> _Exercise prompt_: Can you print the data exactly and leave out each image?

________________________

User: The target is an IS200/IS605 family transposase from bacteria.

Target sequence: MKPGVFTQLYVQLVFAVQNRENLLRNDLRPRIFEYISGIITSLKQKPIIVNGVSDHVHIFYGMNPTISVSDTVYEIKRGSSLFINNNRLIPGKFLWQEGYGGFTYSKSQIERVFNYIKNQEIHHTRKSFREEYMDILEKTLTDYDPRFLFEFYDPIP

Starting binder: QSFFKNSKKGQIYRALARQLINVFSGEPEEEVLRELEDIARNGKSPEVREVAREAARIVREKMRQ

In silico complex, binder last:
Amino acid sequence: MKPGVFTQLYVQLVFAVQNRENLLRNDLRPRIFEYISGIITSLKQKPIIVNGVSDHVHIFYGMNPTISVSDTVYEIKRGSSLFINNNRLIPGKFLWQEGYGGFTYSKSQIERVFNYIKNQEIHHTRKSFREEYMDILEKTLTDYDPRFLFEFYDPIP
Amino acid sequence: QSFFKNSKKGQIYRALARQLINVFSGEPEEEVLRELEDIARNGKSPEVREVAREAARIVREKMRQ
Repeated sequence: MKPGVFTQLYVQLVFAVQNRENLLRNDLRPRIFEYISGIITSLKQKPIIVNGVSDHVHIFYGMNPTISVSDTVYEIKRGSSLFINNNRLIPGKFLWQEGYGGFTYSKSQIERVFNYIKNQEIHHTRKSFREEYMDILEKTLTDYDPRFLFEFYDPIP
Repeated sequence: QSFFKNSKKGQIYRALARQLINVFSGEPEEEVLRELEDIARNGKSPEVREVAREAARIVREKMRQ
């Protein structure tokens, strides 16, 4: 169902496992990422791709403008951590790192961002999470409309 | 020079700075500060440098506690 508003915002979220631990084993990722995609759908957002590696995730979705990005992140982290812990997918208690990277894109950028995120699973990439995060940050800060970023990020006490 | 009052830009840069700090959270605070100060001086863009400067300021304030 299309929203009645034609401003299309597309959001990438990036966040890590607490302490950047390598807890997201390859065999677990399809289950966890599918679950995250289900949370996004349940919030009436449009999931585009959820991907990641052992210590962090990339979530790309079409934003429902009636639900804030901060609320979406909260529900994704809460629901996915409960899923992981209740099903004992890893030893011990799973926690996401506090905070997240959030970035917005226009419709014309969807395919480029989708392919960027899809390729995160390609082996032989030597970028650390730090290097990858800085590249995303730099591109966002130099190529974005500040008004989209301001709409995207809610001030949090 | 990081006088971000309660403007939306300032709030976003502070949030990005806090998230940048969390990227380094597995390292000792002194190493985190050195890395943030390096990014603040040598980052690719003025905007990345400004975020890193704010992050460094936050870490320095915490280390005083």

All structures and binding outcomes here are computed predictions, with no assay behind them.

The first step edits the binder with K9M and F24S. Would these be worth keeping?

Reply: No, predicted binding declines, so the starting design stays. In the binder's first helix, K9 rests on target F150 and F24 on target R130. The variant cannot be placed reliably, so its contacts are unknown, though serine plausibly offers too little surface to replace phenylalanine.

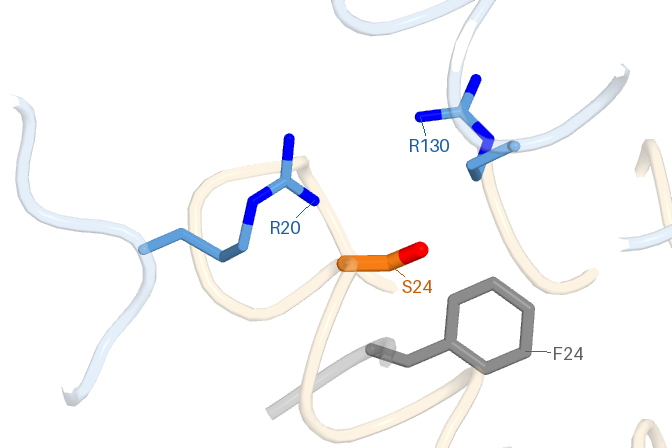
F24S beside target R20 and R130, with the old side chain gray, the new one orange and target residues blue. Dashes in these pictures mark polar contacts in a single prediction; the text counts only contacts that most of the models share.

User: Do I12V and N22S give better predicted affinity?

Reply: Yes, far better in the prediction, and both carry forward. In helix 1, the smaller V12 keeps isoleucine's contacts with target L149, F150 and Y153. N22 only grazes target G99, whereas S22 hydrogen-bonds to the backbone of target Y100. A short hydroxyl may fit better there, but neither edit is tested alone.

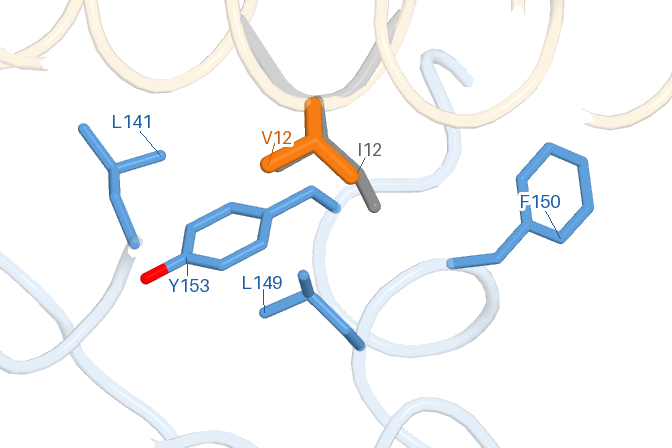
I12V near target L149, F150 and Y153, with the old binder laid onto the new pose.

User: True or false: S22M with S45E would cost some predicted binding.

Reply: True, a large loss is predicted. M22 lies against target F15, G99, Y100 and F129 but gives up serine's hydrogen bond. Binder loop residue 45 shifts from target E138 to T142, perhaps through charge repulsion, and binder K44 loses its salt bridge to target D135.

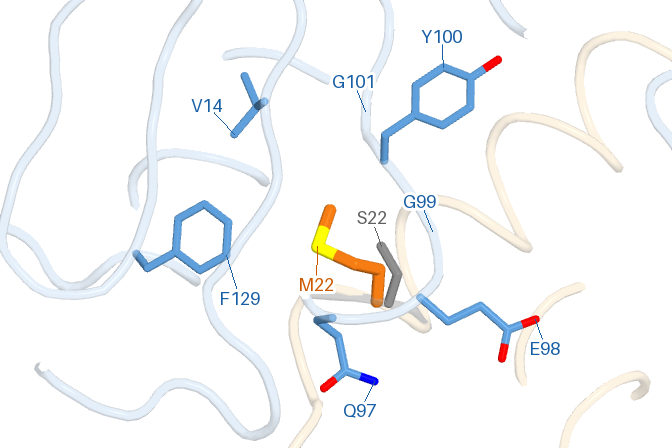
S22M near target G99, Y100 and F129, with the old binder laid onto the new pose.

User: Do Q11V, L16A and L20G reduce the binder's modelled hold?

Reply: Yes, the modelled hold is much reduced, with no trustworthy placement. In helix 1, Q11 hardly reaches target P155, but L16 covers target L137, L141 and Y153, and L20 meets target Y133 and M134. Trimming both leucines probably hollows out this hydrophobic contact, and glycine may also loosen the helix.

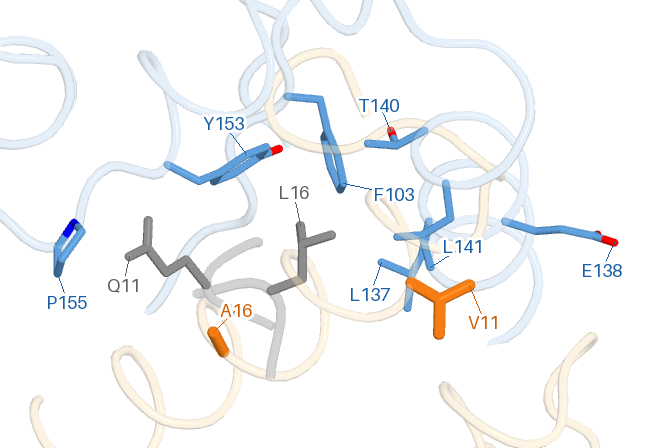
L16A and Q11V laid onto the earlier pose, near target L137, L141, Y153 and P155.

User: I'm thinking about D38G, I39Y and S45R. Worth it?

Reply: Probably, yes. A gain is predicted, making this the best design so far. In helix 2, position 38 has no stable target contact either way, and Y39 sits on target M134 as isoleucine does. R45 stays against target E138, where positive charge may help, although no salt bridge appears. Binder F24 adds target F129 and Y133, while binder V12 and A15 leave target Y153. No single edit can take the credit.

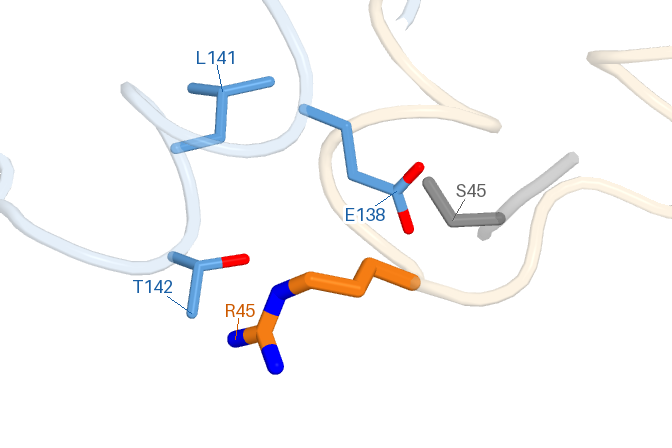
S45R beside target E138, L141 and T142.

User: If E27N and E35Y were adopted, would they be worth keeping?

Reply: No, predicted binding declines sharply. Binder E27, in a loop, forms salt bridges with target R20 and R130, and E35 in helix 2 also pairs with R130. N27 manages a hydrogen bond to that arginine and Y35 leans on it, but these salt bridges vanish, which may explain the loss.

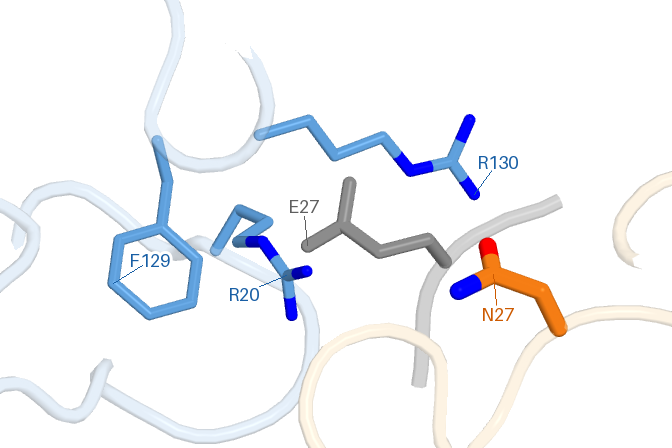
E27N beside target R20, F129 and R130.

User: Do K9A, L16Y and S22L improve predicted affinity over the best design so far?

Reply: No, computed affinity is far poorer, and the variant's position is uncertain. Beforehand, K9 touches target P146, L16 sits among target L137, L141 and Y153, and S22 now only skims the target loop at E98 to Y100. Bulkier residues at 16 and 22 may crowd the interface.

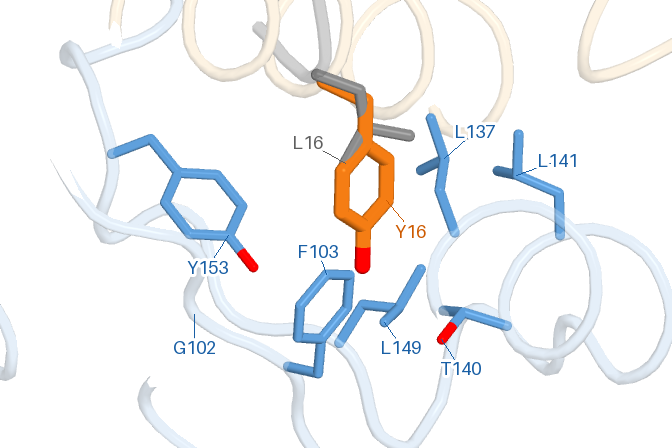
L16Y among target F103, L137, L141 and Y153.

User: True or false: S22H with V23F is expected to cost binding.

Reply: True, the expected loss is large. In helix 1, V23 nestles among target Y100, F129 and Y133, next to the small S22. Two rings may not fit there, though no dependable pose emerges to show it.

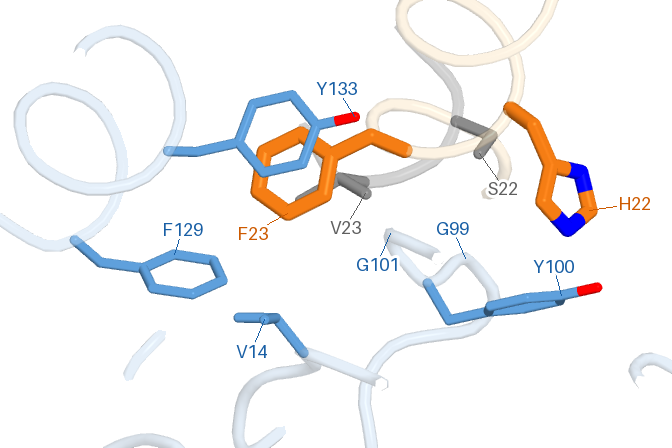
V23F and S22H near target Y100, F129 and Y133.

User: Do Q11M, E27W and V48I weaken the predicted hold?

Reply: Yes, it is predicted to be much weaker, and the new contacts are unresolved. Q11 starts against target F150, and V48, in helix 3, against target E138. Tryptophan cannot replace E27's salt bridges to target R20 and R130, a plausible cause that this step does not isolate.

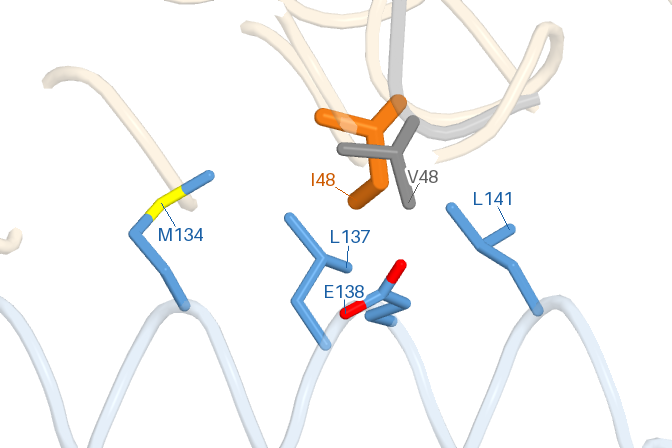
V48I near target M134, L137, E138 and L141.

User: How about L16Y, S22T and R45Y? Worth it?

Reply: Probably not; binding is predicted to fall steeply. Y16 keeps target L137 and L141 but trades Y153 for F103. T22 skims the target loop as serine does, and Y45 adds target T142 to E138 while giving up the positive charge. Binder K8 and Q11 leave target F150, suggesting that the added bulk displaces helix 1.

________________________

> _Solution to the exercise_:
User: The target is an IS200/IS605 family transposase from bacteria.

Target sequence: MKPGVFTQLYVQLVFAVQNRENLLRNDLRPRIFEYISGIITSLKQKPIIVNGVSDHVHIFYGMNPTISVSDTVYEIKRGSSLFINNNRLIPGKFLWQEGYGGFTYSKSQIERVFNYIKNQEIHHTRKSFREEYMDILEKTLTDYDPRFLFEFYDPIP

Starting binder: QSFFKNSKKGQIYRALARQLINVFSGEPEEEVLRELEDIARNGKSPEVREVAREAARIVREKMRQ

In silico complex, binder last:
Amino acid sequence: MKPGVFTQLYVQLVFAVQNRENLLRNDLRPRIFEYISGIITSLKQKPIIVNGVSDHVHIFYGMNPTISVSDTVYEIKRGSSLFINNNRLIPGKFLWQEGYGGFTYSKSQIERVFNYIKNQEIHHTRKSFREEYMDILEKTLTDYDPRFLFEFYDPIP
Amino acid sequence: QSFFKNSKKGQIYRALARQLINVFSGEPEEEVLRELEDIARNGKSPEVREVAREAARIVREKMRQ
Repeated sequence: MKPGVFTQLYVQLVFAVQNRENLLRNDLRPRIFEYISGIITSLKQKPIIVNGVSDHVHIFYGMNPTISVSDTVYEIKRGSSLFINNNRLIPGKFLWQEGYGGFTYSKSQIERVFNYIKNQEIHHTRKSFREEYMDILEKTLTDYDPRFLFEFYDPIP
Repeated sequence: QSFFKNSKKGQIYRALARQLINVFSGEPEEEVLRELEDIARNGKSPEVREVAREAARIVREKMRQ
């Protein structure tokens, strides 16, 4: 169902496992990422791709403008951590790192961002999470409309 | 020079700075500060440098506690 508003915002979220631990084993990722995609759908957002590696995730979705990005992140982290812990997918208690990277894109950028995120699973990439995060940050800060970023990020006490 | 009052830009840069700090959270605070100060001086863009400067300021304030 299309929203009645034609401003299309597309959001990438990036966040890590607490302490950047390598807890997201390859065999677990399809289950966890599918679950995250289900949370996004349940919030009436449009999931585009959820991907990641052992210590962090990339979530790309079409934003429902009636639900804030901060609320979406909260529900994704809460629901996915409960899923992981209740099903004992890893030893011990799973926690996401506090905070997240959030970035917005226009419709014309969807395919480029989708392919960027899809390729995160390609082996032989030597970028650390730090290097990858800085590249995303730099591109966002130099190529974005500040008004989209301001709409995207809610001030949090 | 990081006088971000309660403007939306300032709030976003502070949030990005806090998230940048969390990227380094597995390292000792002194190493985190050195890395943030390096990014603040040598980052690719003025905007990345400004975020890193704010992050460094936050870490320095915490280390005083």

All structures and binding outcomes here are computed predictions, with no assay behind them.

The first step edits the binder with K9M and F24S. Would these be worth keeping?

Reply: No, predicted binding declines, so the starting design stays. In the binder's first helix, K9 rests on target F150 and F24 on target R130. The variant cannot be placed reliably, so its contacts are unknown, though serine plausibly offers too little surface to replace phenylalanine.

F24S beside target R20 and R130, with the old side chain gray, the new one orange and target residues blue. Dashes in these pictures mark polar contacts in a single prediction; the text counts only contacts that most of the models share.

User: Do I12V and N22S give better predicted affinity?

Reply: Yes, far better in the prediction, and both carry forward. In helix 1, the smaller V12 keeps isoleucine's contacts with target L149, F150 and Y153. N22 only grazes target G99, whereas S22 hydrogen-bonds to the backbone of target Y100. A short hydroxyl may fit better there, but neither edit is tested alone.

I12V near target L149, F150 and Y153, with the old binder laid onto the new pose.

User: True or false: S22M with S45E would cost some predicted binding.

Reply: True, a large loss is predicted. M22 lies against target F15, G99, Y100 and F129 but gives up serine's hydrogen bond. Binder loop residue 45 shifts from target E138 to T142, perhaps through charge repulsion, and binder K44 loses its salt bridge to target D135.

S22M near target G99, Y100 and F129, with the old binder laid onto the new pose.

User: Do Q11V, L16A and L20G reduce the binder's modelled hold?

Reply: Yes, the modelled hold is much reduced, with no trustworthy placement. In helix 1, Q11 hardly reaches target P155, but L16 covers target L137, L141 and Y153, and L20 meets target Y133 and M134. Trimming both leucines probably hollows out this hydrophobic contact, and glycine may also loosen the helix.

L16A and Q11V laid onto the earlier pose, near target L137, L141, Y153 and P155.

User: I'm thinking about D38G, I39Y and S45R. Worth it?

Reply: Probably, yes. A gain is predicted, making this the best design so far. In helix 2, position 38 has no stable target contact either way, and Y39 sits on target M134 as isoleucine does. R45 stays against target E138, where positive charge may help, although no salt bridge appears. Binder F24 adds target F129 and Y133, while binder V12 and A15 leave target Y153. No single edit can take the credit.

S45R beside target E138, L141 and T142.

User: If E27N and E35Y were adopted, would they be worth keeping?

Reply: No, predicted binding declines sharply. Binder E27, in a loop, forms salt bridges with target R20 and R130, and E35 in helix 2 also pairs with R130. N27 manages a hydrogen bond to that arginine and Y35 leans on it, but these salt bridges vanish, which may explain the loss.

E27N beside target R20, F129 and R130.

User: Do K9A, L16Y and S22L improve predicted affinity over the best design so far?

Reply: No, computed affinity is far poorer, and the variant's position is uncertain. Beforehand, K9 touches target P146, L16 sits among target L137, L141 and Y153, and S22 now only skims the target loop at E98 to Y100. Bulkier residues at 16 and 22 may crowd the interface.

L16Y among target F103, L137, L141 and Y153.

User: True or false: S22H with V23F is expected to cost binding.

Reply: True, the expected loss is large. In helix 1, V23 nestles among target Y100, F129 and Y133, next to the small S22. Two rings may not fit there, though no dependable pose emerges to show it.

V23F and S22H near target Y100, F129 and Y133.

User: Do Q11M, E27W and V48I weaken the predicted hold?

Reply: Yes, it is predicted to be much weaker, and the new contacts are unresolved. Q11 starts against target F150, and V48, in helix 3, against target E138. Tryptophan cannot replace E27's salt bridges to target R20 and R130, a plausible cause that this step does not isolate.

V48I near target M134, L137, E138 and L141.

User: How about L16Y, S22T and R45Y? Worth it?

Reply: Probably not; binding is predicted to fall steeply. Y16 keeps target L137 and L141 but trades Y153 for F103. T22 skims the target loop as serine does, and Y45 adds target T142 to E138 while giving up the positive charge. Binder K8 and Q11 leave target F150, suggesting that the added bulk displaces helix 1.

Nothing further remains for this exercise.